-- Records to process follows --

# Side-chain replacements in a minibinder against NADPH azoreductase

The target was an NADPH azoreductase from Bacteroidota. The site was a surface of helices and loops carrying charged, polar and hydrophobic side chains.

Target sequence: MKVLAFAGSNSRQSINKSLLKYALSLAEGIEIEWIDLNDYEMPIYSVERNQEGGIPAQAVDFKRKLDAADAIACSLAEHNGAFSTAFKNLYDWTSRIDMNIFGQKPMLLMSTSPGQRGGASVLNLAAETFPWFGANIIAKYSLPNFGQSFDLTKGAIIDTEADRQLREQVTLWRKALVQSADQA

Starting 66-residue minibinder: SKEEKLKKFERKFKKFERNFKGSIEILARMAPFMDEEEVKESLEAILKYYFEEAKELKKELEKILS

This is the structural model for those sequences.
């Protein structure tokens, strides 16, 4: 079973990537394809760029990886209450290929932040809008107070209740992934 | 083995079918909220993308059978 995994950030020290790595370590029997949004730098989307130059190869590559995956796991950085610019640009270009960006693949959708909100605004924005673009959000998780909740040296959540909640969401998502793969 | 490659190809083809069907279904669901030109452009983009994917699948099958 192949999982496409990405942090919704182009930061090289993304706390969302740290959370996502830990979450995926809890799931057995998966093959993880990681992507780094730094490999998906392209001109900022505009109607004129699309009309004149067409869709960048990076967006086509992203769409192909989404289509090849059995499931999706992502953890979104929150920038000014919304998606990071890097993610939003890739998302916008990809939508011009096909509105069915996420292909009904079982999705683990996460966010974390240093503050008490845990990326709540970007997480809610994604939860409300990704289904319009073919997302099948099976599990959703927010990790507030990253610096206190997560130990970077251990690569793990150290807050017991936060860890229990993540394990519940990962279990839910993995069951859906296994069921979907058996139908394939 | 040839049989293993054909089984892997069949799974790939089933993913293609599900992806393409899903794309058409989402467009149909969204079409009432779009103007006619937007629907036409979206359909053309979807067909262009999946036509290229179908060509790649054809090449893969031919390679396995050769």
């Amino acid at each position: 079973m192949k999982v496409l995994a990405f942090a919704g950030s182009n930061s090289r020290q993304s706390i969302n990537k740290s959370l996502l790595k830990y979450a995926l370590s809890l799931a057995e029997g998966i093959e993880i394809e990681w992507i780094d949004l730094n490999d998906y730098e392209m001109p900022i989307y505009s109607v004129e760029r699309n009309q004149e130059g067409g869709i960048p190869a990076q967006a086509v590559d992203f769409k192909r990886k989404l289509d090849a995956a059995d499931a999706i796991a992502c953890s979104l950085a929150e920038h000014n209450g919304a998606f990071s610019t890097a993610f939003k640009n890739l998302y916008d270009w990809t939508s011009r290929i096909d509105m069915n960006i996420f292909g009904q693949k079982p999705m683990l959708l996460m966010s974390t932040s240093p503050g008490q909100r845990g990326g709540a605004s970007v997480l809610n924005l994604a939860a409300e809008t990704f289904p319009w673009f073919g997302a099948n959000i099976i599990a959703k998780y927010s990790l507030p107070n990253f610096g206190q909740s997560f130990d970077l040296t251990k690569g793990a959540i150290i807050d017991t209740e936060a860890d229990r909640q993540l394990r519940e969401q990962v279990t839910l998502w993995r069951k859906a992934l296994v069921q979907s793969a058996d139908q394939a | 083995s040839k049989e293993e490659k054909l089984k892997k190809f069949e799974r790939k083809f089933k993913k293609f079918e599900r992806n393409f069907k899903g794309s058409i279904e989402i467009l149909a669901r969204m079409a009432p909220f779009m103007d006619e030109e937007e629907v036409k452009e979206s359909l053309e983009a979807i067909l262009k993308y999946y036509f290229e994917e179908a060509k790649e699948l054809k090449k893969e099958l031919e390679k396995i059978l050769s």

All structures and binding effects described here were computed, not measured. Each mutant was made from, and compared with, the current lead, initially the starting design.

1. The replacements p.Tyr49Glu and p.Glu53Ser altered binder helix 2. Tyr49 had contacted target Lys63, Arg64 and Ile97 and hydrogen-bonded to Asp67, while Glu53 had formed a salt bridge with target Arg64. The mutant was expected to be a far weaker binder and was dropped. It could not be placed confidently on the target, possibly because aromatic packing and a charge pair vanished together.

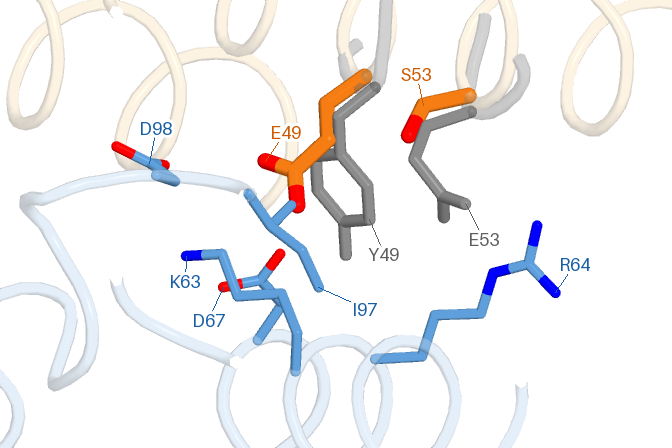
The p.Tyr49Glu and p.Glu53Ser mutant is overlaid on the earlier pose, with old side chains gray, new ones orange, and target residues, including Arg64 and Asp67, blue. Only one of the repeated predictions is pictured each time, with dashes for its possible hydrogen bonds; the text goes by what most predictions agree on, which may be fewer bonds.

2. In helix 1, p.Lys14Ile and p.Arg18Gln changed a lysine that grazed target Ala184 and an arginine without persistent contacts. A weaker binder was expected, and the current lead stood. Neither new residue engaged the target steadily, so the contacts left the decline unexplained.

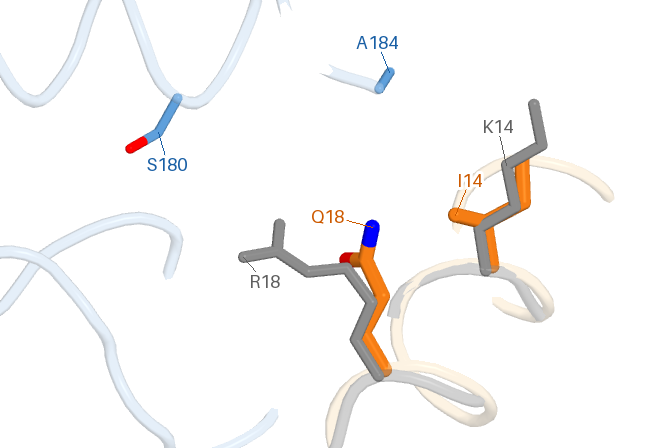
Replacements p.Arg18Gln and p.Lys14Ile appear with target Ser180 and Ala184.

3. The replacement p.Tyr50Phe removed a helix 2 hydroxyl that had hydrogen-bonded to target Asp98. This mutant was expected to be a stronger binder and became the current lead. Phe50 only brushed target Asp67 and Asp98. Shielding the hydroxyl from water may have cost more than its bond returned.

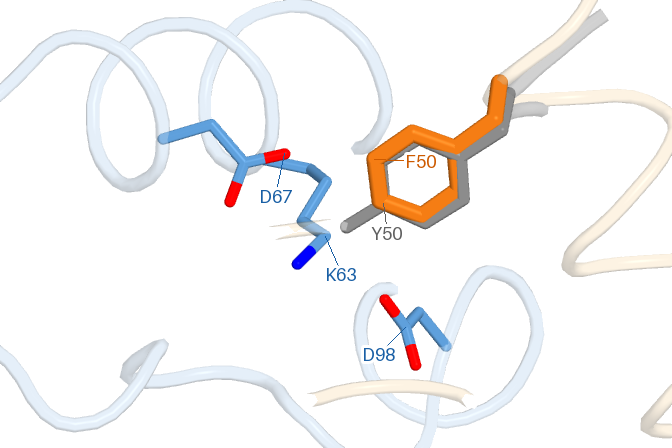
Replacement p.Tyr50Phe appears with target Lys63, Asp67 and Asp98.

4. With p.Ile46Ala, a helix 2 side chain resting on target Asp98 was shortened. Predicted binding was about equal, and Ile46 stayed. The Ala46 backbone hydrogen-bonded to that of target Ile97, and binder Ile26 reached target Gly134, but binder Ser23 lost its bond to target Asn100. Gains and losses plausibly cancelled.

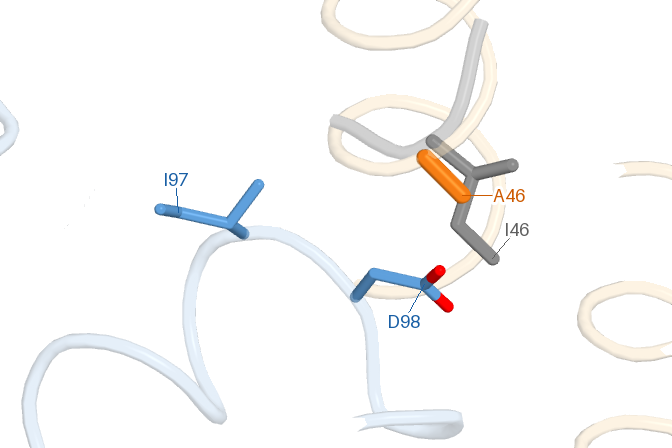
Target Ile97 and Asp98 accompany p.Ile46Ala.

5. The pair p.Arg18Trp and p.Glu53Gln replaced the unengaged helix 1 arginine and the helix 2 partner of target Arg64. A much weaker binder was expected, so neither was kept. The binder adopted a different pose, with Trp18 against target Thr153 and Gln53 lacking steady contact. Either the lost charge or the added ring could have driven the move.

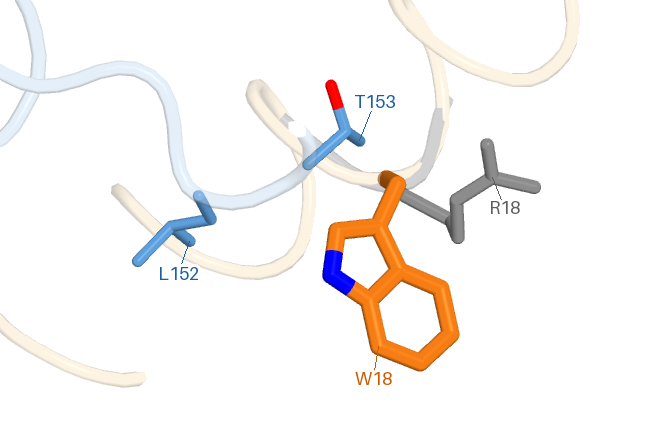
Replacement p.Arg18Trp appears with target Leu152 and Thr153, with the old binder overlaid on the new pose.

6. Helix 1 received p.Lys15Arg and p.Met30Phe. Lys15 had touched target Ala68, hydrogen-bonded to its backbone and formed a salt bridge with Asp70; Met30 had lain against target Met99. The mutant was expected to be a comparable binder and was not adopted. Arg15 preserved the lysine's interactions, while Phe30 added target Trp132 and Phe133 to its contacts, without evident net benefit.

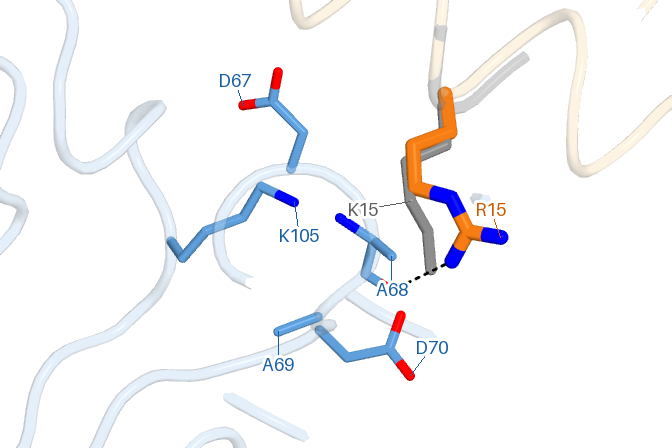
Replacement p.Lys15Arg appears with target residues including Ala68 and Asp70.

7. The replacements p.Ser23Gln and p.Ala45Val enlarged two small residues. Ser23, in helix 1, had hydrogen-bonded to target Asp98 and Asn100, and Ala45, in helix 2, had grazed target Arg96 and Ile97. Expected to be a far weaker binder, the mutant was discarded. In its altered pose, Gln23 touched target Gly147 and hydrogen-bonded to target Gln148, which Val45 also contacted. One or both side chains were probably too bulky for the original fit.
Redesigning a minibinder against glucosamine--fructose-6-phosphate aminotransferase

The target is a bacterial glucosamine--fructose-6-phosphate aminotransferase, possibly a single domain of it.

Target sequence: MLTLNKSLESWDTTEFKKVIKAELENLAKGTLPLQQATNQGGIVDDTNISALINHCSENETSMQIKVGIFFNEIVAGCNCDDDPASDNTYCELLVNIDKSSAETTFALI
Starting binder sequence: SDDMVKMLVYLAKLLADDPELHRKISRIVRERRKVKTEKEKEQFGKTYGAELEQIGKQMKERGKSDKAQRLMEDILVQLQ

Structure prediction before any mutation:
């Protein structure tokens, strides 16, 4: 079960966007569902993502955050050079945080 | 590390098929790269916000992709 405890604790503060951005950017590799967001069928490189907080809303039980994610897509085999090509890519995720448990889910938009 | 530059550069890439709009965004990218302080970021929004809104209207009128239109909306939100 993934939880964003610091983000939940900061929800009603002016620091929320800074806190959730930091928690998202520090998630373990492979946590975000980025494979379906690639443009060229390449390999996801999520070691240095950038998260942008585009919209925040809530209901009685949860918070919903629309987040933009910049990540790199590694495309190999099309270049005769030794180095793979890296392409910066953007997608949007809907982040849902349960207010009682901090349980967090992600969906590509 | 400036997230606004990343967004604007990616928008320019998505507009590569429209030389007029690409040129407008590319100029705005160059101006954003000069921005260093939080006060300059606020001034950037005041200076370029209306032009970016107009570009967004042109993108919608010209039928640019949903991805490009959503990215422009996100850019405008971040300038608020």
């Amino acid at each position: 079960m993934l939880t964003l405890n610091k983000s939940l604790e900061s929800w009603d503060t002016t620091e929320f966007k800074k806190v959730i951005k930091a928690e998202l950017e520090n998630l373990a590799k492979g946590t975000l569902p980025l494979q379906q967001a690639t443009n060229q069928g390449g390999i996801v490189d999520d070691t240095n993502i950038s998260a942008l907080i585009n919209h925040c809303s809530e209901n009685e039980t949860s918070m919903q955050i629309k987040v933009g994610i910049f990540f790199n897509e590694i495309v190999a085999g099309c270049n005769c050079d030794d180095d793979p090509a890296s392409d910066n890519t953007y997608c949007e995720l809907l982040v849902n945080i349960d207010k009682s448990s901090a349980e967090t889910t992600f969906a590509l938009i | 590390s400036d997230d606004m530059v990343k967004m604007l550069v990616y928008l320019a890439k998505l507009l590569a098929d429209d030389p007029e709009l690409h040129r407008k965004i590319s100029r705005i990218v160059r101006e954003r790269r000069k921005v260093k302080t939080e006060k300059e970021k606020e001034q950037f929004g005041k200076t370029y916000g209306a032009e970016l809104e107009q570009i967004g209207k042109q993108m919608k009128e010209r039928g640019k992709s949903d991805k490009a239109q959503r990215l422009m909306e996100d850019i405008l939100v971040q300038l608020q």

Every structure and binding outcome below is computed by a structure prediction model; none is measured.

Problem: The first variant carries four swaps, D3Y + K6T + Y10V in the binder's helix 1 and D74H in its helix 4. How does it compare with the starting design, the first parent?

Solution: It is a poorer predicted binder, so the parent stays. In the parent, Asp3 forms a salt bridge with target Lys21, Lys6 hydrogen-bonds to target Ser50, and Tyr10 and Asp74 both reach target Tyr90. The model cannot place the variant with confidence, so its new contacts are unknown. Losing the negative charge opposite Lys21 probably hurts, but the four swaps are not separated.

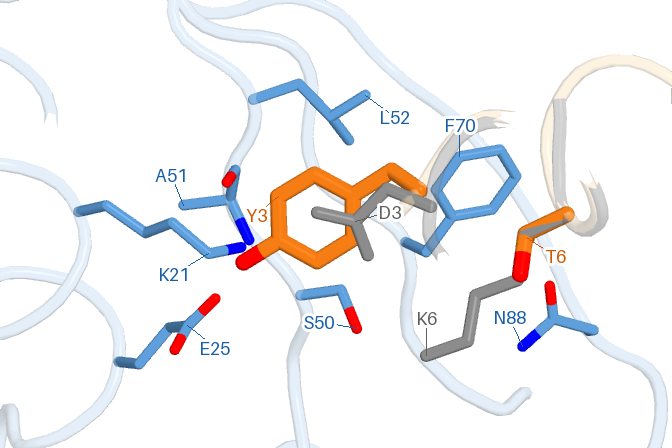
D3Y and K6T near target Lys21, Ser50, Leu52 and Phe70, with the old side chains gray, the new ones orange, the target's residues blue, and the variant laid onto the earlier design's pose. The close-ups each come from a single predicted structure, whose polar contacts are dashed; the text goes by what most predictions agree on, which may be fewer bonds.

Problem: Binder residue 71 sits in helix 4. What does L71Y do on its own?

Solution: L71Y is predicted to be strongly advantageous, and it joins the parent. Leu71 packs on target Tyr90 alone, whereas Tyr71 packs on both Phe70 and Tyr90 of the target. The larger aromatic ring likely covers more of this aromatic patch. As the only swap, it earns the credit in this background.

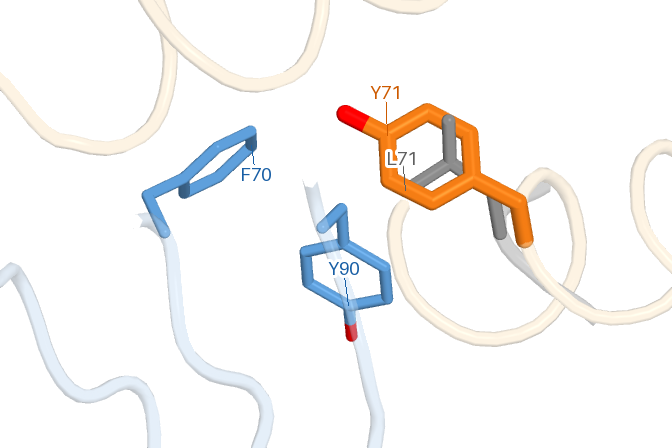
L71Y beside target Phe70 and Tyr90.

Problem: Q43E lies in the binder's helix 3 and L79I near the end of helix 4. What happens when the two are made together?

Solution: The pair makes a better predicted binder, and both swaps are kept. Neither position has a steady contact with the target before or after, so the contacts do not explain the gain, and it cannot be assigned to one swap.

-- Records to process concluded --

Aim of the task - Copy each line of the records containing the string "overlaid".

Task result -
The p.Tyr49Glu and p.Glu53Ser mutant is overlaid on the earlier pose, with old side chains gray, new ones orange, and target residues, including Arg64 and Asp67, blue. Only one of the repeated predictions is pictured each time, with dashes for its possible hydrogen bonds; the text goes by what most predictions agree on, which may be fewer bonds.
Replacement p.Arg18Trp appears with target Leu152 and Thr153, with the old binder overlaid on the new pose.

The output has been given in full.